Il momento complicato nel quale ci troviamo catapultati ha tra le vittime predestinate – la salute, il lavoro, la socialità, i sentimenti – un morto che cammina che parla, che scrive, che dipinge, che suona, che danza. È un corpo che è già stato accoltellato negli anni precedenti dalla politica distratta e dalle amministrazioni scellerate di molti enti, nonché dai congiurati del partito più trasversale che esista, quello dei cialtroni. Il morto da piangere nonostante non sia ancora definitivamente morto – ed è meno di un respiro di sollievo – è la cultura italiana.
Attenzione: prima di cedere allo sbadiglio o di smettere di leggere, datemi ancora qualche riga di fiducia perché magari così vi spiego perché se un teatro chiude o una libreria abbassa le saracinesche ne risente anche la vostra cena di stasera.

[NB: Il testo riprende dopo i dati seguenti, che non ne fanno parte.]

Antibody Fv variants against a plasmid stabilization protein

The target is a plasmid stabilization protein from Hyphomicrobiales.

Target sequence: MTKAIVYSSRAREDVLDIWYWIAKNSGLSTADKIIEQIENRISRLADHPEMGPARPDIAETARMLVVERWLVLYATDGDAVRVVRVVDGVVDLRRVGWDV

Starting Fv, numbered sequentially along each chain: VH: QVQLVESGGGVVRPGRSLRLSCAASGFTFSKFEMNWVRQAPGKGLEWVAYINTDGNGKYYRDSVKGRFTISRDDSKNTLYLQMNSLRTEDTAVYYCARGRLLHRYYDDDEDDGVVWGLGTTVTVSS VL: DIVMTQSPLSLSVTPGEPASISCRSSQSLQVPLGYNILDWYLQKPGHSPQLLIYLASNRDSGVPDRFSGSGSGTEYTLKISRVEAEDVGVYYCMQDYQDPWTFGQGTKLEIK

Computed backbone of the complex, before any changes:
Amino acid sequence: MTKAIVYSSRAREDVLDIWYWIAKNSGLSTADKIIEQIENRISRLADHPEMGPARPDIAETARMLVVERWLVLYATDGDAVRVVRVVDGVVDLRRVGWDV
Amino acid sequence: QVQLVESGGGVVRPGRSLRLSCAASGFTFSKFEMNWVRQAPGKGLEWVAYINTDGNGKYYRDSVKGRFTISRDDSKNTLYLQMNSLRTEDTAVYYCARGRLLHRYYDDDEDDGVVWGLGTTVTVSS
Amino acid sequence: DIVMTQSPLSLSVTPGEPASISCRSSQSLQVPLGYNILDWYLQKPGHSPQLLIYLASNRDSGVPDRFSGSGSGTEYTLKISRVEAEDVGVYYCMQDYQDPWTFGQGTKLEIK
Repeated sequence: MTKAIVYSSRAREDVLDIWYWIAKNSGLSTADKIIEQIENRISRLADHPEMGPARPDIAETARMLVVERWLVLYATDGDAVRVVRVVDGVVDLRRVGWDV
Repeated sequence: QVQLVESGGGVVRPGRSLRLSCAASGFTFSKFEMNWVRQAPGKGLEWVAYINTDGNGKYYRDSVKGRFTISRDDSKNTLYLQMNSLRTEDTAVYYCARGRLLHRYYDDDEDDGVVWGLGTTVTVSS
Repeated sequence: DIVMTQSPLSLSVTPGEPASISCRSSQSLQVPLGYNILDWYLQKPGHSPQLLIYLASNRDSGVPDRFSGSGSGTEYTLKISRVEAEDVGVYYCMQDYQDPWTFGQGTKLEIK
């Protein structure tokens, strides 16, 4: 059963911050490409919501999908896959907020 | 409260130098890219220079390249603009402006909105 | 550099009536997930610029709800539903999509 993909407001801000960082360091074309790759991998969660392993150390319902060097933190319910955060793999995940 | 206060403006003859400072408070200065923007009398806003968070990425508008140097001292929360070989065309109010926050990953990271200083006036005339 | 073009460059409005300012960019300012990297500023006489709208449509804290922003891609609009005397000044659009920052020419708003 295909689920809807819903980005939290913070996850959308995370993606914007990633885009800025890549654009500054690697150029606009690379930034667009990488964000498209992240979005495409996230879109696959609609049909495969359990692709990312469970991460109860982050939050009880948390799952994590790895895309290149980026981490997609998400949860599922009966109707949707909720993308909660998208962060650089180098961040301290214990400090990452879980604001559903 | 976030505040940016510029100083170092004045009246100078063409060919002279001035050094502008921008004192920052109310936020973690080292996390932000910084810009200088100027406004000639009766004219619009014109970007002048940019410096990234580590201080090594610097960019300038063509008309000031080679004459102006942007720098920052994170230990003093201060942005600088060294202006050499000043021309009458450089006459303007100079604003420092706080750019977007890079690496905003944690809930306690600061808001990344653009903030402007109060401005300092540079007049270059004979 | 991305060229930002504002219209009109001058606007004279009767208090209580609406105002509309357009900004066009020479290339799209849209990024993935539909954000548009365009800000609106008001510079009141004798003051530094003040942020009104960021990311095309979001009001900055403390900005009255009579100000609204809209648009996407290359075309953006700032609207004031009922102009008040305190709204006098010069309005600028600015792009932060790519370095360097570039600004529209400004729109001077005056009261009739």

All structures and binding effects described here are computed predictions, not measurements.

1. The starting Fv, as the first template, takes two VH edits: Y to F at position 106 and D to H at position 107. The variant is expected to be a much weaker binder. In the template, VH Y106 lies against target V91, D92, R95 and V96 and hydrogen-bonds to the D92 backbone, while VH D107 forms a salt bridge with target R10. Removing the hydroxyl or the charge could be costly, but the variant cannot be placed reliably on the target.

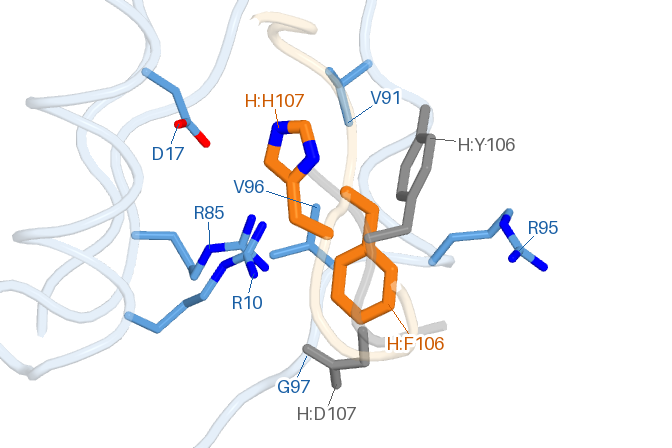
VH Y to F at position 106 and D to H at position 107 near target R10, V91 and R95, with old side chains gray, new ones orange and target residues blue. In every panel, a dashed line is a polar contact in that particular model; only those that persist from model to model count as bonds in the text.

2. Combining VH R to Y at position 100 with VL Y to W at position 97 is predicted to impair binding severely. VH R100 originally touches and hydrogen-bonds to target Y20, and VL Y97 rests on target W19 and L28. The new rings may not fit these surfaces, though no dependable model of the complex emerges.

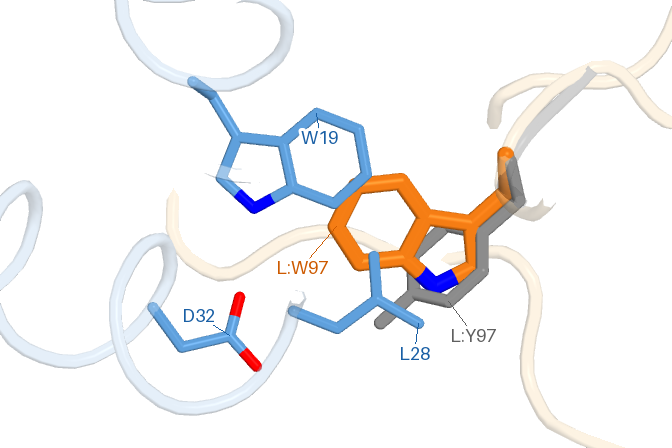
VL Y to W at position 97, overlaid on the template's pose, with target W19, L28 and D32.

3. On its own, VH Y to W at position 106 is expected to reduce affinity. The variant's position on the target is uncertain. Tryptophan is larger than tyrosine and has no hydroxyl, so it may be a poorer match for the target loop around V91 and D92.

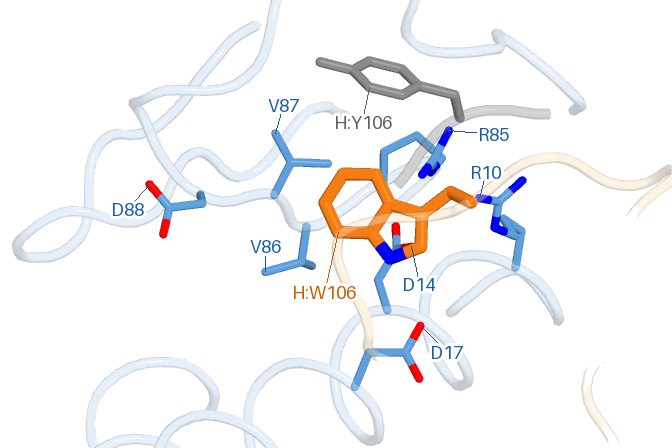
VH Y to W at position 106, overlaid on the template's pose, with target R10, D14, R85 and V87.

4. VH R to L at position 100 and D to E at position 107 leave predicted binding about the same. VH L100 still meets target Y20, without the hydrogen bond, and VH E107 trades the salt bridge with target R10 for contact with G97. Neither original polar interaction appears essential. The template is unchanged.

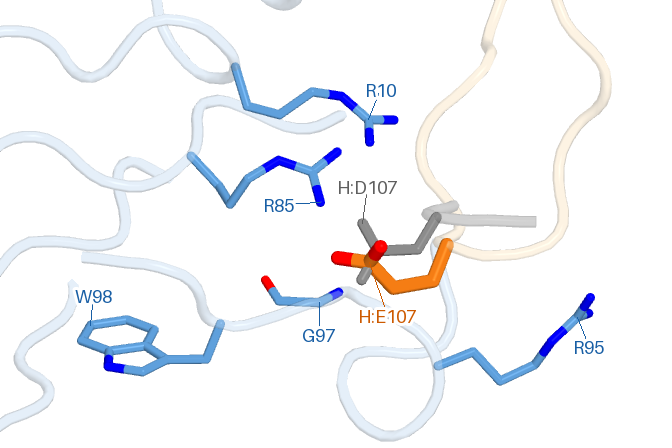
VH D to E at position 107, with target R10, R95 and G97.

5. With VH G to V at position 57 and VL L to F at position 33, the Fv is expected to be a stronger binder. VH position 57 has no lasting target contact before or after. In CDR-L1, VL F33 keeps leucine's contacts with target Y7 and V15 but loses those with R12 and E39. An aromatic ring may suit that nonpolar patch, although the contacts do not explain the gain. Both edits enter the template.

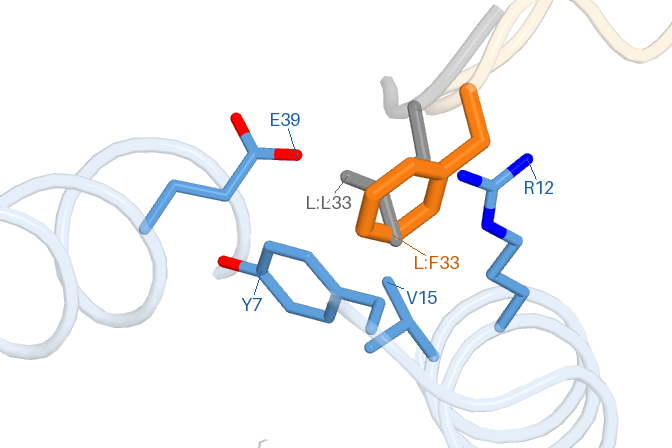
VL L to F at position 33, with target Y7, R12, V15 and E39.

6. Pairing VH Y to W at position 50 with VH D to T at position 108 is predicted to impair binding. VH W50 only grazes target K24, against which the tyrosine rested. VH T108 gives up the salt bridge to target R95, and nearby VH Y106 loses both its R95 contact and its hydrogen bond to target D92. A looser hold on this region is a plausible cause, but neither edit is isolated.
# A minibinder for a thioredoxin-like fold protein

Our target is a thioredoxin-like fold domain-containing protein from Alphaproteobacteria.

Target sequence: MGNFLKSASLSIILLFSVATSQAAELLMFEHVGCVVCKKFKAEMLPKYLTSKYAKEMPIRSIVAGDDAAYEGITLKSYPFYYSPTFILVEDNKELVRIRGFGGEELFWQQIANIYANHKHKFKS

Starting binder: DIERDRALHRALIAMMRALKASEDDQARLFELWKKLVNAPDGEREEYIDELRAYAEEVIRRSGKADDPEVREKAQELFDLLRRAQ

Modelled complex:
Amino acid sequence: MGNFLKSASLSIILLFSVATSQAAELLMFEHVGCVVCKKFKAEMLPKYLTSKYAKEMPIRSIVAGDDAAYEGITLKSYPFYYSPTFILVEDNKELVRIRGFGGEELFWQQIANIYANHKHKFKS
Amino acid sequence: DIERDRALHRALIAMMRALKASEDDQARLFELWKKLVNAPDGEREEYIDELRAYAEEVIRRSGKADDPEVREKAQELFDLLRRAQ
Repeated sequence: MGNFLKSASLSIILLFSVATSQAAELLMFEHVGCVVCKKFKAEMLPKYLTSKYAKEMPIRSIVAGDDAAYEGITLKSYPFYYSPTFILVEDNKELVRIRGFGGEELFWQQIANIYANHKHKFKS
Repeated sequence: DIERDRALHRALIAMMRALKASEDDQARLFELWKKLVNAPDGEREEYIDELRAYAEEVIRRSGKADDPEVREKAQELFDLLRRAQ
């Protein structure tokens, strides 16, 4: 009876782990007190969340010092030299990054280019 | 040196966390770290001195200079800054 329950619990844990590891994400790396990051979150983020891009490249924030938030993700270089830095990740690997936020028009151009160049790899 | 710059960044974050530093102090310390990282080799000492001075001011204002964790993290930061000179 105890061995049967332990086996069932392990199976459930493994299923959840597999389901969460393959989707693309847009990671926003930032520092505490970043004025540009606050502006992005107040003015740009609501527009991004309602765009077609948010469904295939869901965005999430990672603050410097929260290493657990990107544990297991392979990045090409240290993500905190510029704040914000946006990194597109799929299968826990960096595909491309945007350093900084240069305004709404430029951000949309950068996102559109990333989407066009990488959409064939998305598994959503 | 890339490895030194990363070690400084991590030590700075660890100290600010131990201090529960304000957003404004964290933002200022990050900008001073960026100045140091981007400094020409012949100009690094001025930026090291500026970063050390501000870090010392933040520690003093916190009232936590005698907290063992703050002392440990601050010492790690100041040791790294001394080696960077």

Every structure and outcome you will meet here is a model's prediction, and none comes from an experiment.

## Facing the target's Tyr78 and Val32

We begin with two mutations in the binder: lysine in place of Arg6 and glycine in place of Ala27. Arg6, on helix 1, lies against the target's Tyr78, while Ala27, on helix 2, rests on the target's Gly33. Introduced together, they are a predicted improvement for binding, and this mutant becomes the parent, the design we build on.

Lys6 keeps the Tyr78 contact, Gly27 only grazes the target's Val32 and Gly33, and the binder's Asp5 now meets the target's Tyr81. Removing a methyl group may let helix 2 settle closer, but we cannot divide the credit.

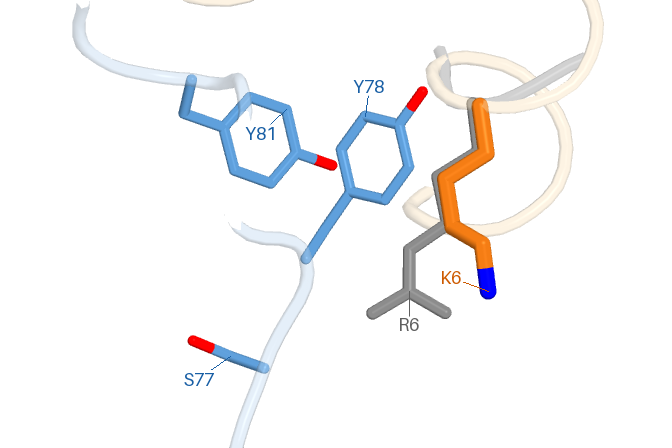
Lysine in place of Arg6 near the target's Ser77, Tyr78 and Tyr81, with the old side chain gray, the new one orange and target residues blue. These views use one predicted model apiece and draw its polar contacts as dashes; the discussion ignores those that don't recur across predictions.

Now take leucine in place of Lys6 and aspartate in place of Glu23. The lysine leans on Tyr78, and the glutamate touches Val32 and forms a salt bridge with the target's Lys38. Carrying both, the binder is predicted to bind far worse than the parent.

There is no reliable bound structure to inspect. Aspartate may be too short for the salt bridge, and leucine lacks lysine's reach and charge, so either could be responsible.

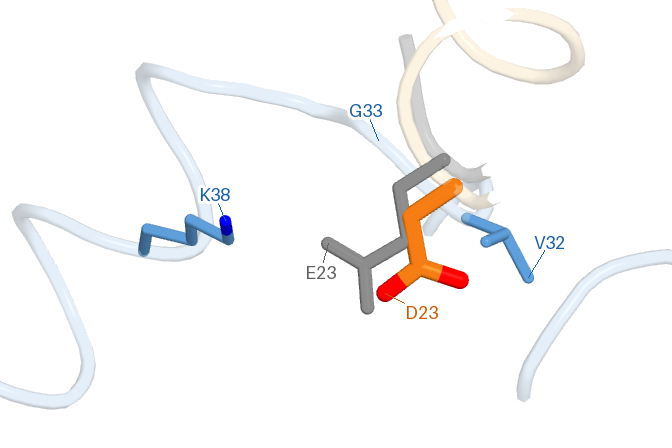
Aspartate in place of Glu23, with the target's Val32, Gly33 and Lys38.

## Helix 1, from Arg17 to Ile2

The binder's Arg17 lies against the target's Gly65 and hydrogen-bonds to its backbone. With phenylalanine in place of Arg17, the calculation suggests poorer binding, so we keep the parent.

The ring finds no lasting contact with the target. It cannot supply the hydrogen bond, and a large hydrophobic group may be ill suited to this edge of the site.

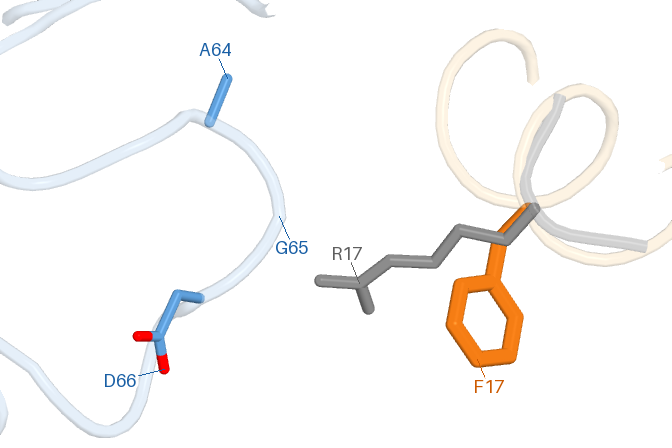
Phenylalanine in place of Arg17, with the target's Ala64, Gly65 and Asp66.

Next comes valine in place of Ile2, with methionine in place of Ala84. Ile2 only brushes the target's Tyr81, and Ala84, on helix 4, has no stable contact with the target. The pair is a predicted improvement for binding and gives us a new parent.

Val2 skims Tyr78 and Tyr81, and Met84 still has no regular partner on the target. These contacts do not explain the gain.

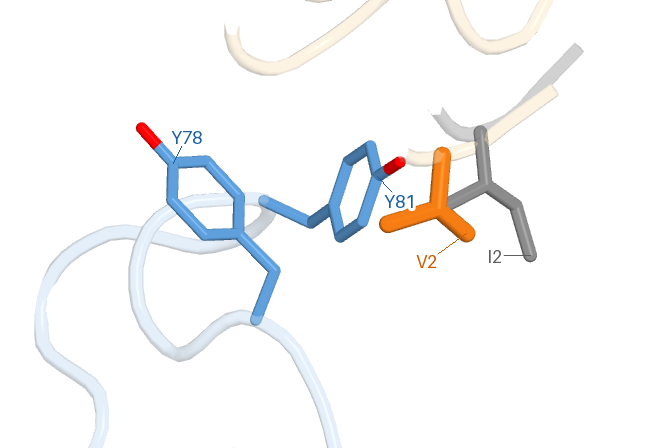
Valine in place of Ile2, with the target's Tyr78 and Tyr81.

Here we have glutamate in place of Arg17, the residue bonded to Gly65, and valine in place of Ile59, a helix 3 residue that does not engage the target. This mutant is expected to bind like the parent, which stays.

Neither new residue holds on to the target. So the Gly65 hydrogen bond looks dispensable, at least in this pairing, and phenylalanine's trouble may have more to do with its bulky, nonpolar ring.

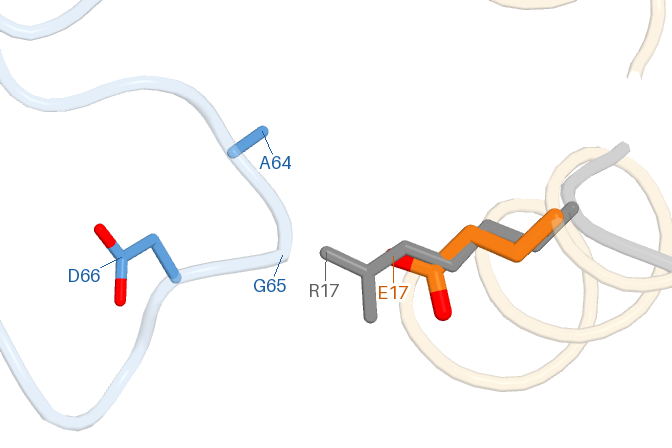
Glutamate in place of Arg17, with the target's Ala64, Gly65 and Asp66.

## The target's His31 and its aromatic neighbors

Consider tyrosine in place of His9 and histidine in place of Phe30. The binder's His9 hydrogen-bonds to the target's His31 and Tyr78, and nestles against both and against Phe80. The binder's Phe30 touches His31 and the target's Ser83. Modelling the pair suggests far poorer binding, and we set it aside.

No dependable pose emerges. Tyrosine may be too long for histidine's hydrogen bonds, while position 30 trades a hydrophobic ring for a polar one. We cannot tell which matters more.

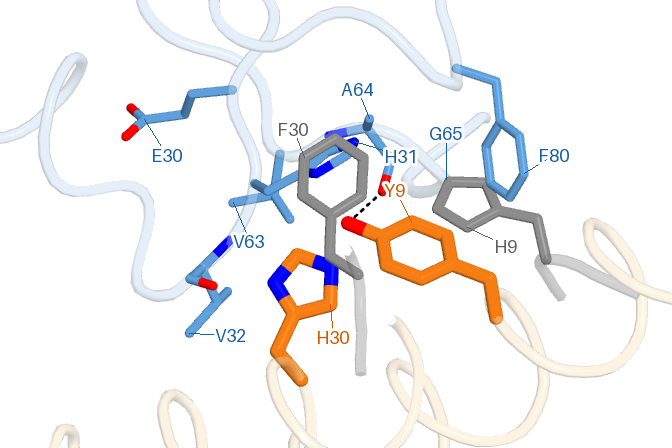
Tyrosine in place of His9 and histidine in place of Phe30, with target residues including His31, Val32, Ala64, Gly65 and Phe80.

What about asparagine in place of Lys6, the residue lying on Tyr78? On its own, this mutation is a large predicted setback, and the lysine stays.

Siamo un popolo che vive di consuetudini, insomma che naviga sempre a favore di corrente. Quella per la cultura è l’abitudine più facile da perdere poiché in Italia la cultura è considerata una sorta di bene accessorio, una cosa in più, se resta spazio e tempo si concede qualcosa ad essa. In tal modo è più facile disabituarsi: perché non c’è nulla di più fragile di un’abitudine che non ha intenzione di sopravvivere a se stessa.
Si può essere ricchi e forti, amati, temuti e potenti, ma senza qualcuno che ti racconta una storia si è semplicemente nudi. Il “c’era una volta” non è solo l’inizio di qualcosa, ma è soprattutto una finestra aperta sul mondo migliore che riscatta la pochezza di quello in cui ci siamo ritrovati a vivere: quello della fantasia, l’unico posto in cui siamo davvero ciò che meritiamo di essere.
Se la convergenza astrale di questi tempi bui continuerà a incrociarsi con l’orgoglio strabico di chi ritiene che c’è sempre qualcosa di più importante di un palcoscenico vuoto o di un museo sprangato, resteremo senza il cibo per la nostra immaginazione. E questo digiuno, credetemi, non si placa con succedanei giacché la cultura è fatta di materia prima che non ha surrogati. C’è o non c’è. Non è un asparago che, se non lo trovi fresco, puoi sempre reperirlo tra i surgelati.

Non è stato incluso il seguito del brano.